Krakouer kicked 35 goals in 23 games in his first season with Collingwood and finished 2nd in the Collingwood goal kicking (behind Travis Cloke - 69 goals), including three goals in the 2011 Grand Final loss to Geelong. He won the 2011 AFL Mark of the Year, receiving the Alex Jesaulenko Medal and a $10,000 cash prize from Hungry Jack's, for his mark in Round 9 against the Adelaide Crows at Etihad Stadium.

Krakouer ruptured his anterior cruciate ligament in a pre-season practice match in February 2012; however, he returned to AFL later in the 2012 season for the final home and away match against Essendon (kicking 1 goal) and the following week he kicked four goals in Collingwood's 38-point loss to the Hawthorn Football Club in the Qualifying Final at the MCG.

In early 2012, Krakouer changed his guernsey number to the number three after John McCarthy was delisted. His father, Jim wore this number for most of his career. However, during his rehabilitation from his knee injury he decided to revert to the number 7 he wore successfully in 2011.

Krakouer was delisted at the end of the 2013 season. In November 2013, Krakouer signed on to play for West Perth for the next 2 years. However, before the beginning of the 2014 season, Krakouer walked away from the contract with West Perth in favour of an employment opportunity in the mining industry; however, the job opportunity did not eventuate and so Krakouer finished his career off at West Perth playing four games.

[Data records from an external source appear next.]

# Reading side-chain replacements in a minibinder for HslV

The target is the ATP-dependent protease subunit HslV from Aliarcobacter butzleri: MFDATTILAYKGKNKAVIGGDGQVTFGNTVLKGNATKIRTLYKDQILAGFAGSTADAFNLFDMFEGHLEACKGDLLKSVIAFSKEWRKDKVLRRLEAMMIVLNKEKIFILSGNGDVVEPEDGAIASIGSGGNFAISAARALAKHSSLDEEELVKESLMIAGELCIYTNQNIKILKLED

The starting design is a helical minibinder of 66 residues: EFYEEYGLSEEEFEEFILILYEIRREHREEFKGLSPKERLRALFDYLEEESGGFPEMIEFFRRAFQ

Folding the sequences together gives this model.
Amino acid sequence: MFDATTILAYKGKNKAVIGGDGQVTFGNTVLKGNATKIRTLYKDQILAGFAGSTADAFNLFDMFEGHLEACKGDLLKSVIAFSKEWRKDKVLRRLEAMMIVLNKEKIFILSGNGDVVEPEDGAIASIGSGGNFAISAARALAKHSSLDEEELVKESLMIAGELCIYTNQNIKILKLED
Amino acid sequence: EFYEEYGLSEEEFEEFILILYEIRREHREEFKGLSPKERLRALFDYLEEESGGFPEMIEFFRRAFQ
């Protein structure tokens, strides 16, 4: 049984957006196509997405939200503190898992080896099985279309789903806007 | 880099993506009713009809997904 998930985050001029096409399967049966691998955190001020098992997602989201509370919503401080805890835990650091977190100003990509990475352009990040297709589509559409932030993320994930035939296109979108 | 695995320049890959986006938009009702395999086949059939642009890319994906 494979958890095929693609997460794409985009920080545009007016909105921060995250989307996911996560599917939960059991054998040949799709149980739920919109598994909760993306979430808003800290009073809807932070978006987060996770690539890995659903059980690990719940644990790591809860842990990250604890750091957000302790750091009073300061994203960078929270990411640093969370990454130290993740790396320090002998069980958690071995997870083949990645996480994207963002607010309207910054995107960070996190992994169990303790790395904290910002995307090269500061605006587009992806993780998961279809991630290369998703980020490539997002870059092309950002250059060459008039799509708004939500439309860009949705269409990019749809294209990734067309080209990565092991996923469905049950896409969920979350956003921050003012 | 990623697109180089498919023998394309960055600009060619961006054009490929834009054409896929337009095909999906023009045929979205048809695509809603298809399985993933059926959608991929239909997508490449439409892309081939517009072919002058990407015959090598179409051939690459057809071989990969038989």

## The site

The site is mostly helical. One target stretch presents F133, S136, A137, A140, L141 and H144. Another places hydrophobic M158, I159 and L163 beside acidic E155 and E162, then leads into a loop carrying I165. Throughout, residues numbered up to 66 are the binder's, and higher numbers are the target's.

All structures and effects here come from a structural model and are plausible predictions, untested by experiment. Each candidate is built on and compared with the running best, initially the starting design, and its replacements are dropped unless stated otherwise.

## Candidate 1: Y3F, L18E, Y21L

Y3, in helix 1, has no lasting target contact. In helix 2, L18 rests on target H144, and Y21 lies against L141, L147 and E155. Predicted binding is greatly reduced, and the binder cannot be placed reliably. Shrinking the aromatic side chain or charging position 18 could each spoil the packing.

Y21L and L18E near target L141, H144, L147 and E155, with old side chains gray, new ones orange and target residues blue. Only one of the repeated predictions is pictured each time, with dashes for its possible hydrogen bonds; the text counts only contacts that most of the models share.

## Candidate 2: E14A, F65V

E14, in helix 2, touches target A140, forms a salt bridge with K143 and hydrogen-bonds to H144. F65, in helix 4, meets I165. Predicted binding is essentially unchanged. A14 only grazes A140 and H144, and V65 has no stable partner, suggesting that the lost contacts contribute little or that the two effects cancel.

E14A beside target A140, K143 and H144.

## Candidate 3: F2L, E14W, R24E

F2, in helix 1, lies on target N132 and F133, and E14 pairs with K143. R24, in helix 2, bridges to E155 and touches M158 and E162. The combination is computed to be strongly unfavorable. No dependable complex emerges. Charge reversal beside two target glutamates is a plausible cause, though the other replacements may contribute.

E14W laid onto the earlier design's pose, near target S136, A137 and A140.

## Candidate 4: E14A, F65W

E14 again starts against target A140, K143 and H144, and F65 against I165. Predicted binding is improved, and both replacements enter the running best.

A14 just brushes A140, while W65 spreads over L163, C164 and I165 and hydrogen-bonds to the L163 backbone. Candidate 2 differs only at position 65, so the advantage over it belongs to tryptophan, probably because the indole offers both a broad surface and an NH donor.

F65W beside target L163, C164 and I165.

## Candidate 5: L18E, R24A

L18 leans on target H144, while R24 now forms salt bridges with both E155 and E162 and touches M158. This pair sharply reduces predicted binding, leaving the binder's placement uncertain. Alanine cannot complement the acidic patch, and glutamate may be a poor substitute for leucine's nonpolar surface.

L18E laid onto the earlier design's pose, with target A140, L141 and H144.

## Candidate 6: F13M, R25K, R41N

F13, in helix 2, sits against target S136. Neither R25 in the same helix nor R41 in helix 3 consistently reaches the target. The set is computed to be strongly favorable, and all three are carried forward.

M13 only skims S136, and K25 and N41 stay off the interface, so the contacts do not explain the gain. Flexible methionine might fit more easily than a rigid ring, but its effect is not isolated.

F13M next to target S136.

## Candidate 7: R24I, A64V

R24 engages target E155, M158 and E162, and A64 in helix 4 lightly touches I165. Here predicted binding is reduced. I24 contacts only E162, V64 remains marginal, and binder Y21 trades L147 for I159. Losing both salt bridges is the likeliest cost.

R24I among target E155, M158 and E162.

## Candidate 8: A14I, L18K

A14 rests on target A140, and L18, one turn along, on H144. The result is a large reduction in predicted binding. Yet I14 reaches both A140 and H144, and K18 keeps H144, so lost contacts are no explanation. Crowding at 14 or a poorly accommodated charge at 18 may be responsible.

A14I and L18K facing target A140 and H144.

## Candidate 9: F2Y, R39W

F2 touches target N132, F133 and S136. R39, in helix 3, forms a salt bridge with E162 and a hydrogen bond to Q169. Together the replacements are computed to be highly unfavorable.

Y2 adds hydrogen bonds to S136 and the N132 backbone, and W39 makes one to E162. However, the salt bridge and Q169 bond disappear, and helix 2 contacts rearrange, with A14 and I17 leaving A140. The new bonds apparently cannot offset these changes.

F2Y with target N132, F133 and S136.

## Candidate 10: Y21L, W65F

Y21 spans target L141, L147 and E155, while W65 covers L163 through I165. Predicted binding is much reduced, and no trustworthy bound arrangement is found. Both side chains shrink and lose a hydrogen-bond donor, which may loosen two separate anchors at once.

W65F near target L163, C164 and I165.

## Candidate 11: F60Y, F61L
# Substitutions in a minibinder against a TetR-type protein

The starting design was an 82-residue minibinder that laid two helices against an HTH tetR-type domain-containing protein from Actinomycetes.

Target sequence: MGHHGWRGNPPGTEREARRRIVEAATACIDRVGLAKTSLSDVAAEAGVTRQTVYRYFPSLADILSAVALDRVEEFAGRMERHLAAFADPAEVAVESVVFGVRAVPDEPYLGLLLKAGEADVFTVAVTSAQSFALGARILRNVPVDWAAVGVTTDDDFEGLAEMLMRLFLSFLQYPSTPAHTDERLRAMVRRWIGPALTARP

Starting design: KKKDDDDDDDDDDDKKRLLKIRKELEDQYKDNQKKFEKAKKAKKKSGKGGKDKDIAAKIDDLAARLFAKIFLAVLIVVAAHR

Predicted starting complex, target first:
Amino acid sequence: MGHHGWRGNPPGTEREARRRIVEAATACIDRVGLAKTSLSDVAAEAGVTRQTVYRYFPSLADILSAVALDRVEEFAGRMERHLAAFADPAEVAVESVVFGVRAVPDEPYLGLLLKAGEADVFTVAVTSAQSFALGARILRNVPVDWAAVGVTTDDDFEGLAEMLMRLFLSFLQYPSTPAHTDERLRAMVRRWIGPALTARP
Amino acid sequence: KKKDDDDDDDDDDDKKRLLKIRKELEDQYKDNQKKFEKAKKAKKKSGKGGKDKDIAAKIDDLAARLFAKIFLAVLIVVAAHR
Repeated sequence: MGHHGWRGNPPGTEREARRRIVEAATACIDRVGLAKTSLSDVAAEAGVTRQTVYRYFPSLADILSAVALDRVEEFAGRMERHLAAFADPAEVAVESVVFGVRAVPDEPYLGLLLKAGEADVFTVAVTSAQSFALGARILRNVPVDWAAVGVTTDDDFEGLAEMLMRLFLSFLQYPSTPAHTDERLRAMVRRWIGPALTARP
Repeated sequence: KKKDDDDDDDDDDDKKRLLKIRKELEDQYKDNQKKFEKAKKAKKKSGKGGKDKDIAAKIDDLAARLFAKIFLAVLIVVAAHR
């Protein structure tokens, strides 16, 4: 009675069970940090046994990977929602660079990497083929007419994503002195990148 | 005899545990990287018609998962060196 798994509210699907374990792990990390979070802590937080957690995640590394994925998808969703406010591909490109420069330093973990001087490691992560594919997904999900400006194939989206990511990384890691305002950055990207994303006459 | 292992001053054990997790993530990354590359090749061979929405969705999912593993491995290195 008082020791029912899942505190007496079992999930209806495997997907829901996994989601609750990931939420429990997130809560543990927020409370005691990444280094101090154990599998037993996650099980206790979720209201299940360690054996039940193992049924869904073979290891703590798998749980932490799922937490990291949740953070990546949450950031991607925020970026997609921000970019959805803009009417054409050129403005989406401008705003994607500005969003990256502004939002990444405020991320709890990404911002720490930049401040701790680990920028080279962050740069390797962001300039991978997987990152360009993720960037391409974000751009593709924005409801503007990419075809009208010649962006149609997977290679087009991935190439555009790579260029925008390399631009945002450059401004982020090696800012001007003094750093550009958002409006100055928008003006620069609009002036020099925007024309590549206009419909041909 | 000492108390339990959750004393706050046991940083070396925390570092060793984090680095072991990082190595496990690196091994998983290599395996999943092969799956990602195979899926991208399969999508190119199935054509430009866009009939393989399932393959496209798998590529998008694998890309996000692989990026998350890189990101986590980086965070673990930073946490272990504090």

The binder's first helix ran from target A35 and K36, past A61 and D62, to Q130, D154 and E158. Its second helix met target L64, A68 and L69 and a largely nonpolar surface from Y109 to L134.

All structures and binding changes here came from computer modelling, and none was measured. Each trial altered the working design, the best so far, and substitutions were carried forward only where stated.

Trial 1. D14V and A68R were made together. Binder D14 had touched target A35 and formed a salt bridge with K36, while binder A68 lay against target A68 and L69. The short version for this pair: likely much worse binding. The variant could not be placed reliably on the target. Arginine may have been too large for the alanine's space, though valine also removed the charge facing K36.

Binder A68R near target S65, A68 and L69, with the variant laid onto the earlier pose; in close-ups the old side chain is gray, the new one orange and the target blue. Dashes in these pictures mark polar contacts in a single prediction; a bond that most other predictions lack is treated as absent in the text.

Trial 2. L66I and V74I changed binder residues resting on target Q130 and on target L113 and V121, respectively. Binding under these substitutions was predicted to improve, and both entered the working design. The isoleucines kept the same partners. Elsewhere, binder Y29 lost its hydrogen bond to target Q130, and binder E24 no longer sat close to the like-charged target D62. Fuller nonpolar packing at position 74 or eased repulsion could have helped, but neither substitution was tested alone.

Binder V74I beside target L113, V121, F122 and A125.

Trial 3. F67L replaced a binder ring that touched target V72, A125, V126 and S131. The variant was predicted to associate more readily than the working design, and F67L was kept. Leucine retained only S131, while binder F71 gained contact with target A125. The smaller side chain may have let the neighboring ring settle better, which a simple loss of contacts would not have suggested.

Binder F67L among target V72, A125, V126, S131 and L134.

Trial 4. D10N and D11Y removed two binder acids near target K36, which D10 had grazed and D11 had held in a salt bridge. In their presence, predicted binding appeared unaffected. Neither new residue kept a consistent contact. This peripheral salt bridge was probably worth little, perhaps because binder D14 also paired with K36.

Krakouer's final League career game and goal tally was 227 games and 271 goals which included:

===AFL===
- Richmond: 102 games / 102 goals
- Collingwood: 35 games / 50 goals

===VFL===
- Coburg Tigers: 39 games / 57 goals
- Collingwood: 14 games / 5 goals

===WAFL===
- Swan Districts: 32 games / 48 goals
- West Perth: 4 games / 8 goals

Krakouer also played in five League Grand Finals in his career and averaged 2.40 goals per game which was an excellent return for a small crumbing forward:

- 2002 AFL Preseason Grand Final for Richmond vs Port Adelaide Football Club (1 goal) at Etihad Stadium.
- 2007 VFL Grand Final for Coburg Tigers vs Geelong (1 goal) at MC Labour Park
- 2010 WAFL Grand Final for Swan Districts vs Claremont Football Club (4 goals) at Subiaco Oval
- 2011 AFL Preseason Grand Final for Collingwood vs Essendon (3 goals) at Etihad Stadium.
- 2011 AFL Grand Final for Collingwood vs Geelong (3 goals) at the MCG.

== Death ==
Krakouer died of a suspected heart attack in Perth, on 30 March 2025, at the age of 42.